Sanidad

El CNIO trata de salvar la 'interinidad' otorgando más poderes al director científico

Fue elegido por unanimidad (entre 25 candidatos) el pasado mes de septiembre por un Comité de Selección y por el Patronato del Centro

MADRID, 27/02/2026.- El hasta ahora gerente del Centro Nacional de Investigaciones Oncológicas (CNIO), José Manuel Bernabé, ha renunciado a su cargo, después de conocerse un presunto caso de acoso denunciado por la ex secretaria general. El patronato del CNIO, reunido este viernes en sesión extraordinaria, ha quedado informado de la renuncia de Bernabé. No obstante, ayer ya el Ministerio de Ciencia, Innovación y Universidades anunció que pediría en este órgano la destitución del gerente. EFE/...
Renuncia el gerente del CNIO, señalado por un presunto caso de acosoVictor LerenaAgencia EFE

El Centro Nacional de Investigaciones Oncológicas (CNIO) tratará de salvar la situación de interinidad en la que está inmerso otorgando más poderes al director científico en funciones, Fernando Peláez, y evitar así atascos en la gestión diaria.

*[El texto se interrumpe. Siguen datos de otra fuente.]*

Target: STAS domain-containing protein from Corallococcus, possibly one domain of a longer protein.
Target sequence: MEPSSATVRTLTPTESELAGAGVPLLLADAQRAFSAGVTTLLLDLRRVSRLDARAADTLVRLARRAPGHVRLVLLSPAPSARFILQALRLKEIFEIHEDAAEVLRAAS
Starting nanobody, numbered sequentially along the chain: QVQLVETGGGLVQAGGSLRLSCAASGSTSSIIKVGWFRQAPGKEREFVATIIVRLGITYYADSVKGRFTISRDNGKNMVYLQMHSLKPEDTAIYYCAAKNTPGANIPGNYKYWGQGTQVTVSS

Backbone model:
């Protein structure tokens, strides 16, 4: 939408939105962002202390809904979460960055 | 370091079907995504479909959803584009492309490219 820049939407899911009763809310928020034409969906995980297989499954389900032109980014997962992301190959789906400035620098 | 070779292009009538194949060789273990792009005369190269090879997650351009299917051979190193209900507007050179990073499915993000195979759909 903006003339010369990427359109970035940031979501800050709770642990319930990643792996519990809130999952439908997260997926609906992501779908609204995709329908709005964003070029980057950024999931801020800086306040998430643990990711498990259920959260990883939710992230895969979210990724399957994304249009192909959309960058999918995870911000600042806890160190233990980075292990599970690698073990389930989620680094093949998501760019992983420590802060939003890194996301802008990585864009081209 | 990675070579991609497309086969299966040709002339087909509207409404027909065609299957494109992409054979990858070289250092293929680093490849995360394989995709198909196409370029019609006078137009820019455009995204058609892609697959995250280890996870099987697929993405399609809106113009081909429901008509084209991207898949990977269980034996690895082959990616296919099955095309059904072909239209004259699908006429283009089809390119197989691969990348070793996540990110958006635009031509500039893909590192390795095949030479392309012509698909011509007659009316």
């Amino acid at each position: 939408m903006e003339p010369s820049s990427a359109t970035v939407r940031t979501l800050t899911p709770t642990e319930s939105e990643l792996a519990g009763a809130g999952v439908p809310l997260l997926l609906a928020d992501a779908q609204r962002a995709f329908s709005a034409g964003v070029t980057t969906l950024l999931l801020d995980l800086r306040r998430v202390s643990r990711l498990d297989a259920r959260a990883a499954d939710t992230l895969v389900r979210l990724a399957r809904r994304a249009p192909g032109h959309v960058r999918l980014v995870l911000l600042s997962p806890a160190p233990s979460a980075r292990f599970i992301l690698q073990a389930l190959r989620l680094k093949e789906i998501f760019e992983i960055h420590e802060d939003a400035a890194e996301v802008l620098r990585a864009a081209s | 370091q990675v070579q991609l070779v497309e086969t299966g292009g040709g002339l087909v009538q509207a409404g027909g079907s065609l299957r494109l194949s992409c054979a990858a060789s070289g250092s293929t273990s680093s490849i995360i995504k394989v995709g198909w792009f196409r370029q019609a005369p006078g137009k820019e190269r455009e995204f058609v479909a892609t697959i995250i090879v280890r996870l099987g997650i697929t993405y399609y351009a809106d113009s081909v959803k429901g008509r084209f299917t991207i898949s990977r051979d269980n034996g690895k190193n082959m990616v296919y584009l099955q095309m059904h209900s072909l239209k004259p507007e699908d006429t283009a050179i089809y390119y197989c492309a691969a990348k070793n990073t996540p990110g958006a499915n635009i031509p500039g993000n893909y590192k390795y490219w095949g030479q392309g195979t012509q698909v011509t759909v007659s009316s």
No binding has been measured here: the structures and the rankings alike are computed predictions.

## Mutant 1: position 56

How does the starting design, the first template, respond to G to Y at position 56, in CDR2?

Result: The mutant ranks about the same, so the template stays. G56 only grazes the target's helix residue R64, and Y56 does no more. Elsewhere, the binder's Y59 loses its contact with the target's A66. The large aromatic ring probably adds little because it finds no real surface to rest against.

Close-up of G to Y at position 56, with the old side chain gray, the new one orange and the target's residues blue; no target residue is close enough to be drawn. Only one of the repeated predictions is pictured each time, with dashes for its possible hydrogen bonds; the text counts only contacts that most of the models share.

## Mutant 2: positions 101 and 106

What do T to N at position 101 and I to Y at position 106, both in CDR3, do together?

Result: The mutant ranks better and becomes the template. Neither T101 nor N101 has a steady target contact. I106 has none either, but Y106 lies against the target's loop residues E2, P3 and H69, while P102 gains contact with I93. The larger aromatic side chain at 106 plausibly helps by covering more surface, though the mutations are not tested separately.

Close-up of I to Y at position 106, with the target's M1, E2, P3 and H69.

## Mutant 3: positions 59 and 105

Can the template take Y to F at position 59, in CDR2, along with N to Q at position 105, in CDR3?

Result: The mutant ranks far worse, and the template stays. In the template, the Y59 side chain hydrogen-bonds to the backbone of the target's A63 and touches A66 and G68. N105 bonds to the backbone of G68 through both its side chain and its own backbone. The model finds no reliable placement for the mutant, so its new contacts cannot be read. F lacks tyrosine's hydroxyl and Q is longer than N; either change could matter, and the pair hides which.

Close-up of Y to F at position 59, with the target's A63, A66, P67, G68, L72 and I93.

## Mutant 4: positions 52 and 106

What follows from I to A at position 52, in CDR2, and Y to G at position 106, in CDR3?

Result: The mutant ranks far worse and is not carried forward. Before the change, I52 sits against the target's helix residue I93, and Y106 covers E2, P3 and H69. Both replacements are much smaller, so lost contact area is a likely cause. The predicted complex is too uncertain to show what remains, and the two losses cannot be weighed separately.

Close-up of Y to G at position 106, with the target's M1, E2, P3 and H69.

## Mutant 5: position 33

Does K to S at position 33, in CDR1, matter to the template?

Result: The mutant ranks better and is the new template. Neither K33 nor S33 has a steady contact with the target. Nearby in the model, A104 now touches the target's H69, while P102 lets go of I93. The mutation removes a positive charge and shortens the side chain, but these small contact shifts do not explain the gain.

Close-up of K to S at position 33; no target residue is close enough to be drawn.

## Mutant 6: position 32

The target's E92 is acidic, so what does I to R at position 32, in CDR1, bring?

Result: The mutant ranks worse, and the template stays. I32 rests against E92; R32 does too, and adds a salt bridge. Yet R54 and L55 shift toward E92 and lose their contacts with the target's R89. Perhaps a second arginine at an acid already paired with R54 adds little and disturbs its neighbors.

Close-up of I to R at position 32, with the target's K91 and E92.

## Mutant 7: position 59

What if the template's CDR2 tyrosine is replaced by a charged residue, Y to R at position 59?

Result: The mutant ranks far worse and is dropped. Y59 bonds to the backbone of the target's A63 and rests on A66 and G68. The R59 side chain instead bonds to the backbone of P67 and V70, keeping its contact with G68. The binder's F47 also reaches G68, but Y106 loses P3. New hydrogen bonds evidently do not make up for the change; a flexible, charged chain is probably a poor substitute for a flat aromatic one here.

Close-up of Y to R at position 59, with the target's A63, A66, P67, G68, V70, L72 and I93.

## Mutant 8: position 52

Peláez ocupa el cargo de director científico de forma interina, hasta la llegada del nuevo director, Raúl Rabadán, quien se incorporará al cargo el próximo mes de mayo, cuando complete su etapa en la universidad estadounidense de Columbia.

El nuevo director científico del CNIO fue elegido por unanimidad (entre 25 candidatos) el pasado mes de septiembre por un Comité de Selección y por el Patronato del Centro, que designó también a José Manuel Bernabé como nuevo director gerente, aunque este ha renunciado al cargo tras conocerse un presunto caso de acoso denunciado por la ex secretaria general y su puesto está vacante.

Unos 400 trabajadores del CNIO, entre ellos prácticamente todos los jefes de grupo y de unidad, han pedido al Patronato que adopte medidas para impedir que los problemas de gestión atasquen el funcionamiento diario de este centro, una situación que se ha resuelto de forma provisional otorgando poderes para firmar al actual director científico en funciones, han informado a EFE fuentes del centro.

La llegada de Rabadán al CNIO, prevista para el próximo mes de mayo, coincidirá con una nueva etapa de reorganización del centro, en el que tendrán más peso algunas áreas como la genómica, la biología computacional o la inteligencia artificial aplicada al cáncer.

El Centro ha aprobado un 'Plan de Actuación 2026', en el que se concretan ya medidas orientadas a la renovación científica, institucional y organizativa del centro, y el propio Rabadán participó en algunas reuniones internas preparatorias de ese plan, que pone el foco en las áreas más prometedoras para la investigación del cáncer y en un esfuerzo mayor en la investigación clínica y en la medicina de precisión.

El Plan pretende aumentar la integración entre investigadores básicos y clínicos y facilitar que los descubrimientos del laboratorio lleguen a plasmarse en ensayos clínicos, y los trabajadores del Centro han incidido en la carta que han dirigido al Patronato en la importancia de implementar las medidas previstas en el mismo.

La crisis del Centro Nacional de Investigaciones Oncológicas (CNIO) comenzó a finales de 2024, cuando la mitad de los jefes de grupo del centro pidió la apertura de una convocatoria internacional para relevar a la directora científica, María Blasco, en el cargo desde 2011.

Los firmantes denunciaron una caída de la competitividad científica, problemas de equipamiento, cuentas deficitarias y una falta de visión institucional, y a esas críticas se sumaron informaciones sobre denuncias por acoso laboral o abuso de poder y el rechazo por parte del Patronato del Plan de Actuaciones para 2025, así como la paralización de actividades vinculadas al programa CNIO-Arte y la petición de explicaciones exhaustivas sobre la situación económica y laboral del centro.

Antes de ser destituida, Blasco anunció que denunciaría ante la Fiscalía la bicefalia en la dirección del CNIO y acusó al ex gerente, Juan Arroyo, de presuntas irregularidades en contrataciones menores que, según expuso, sumaban alrededor de cuatro millones de euros.

El Patronato del CNIO decidió por unanimidad cesar tanto a Blasco como a Arroyo para iniciar una nueva etapa, al considerar que el clima interno era incompatible con la excelencia científica y, posteriormente, la Fiscalía Anticorrupción abrió diligencias tras una denuncia por supuestas irregularidades en la contratación pública.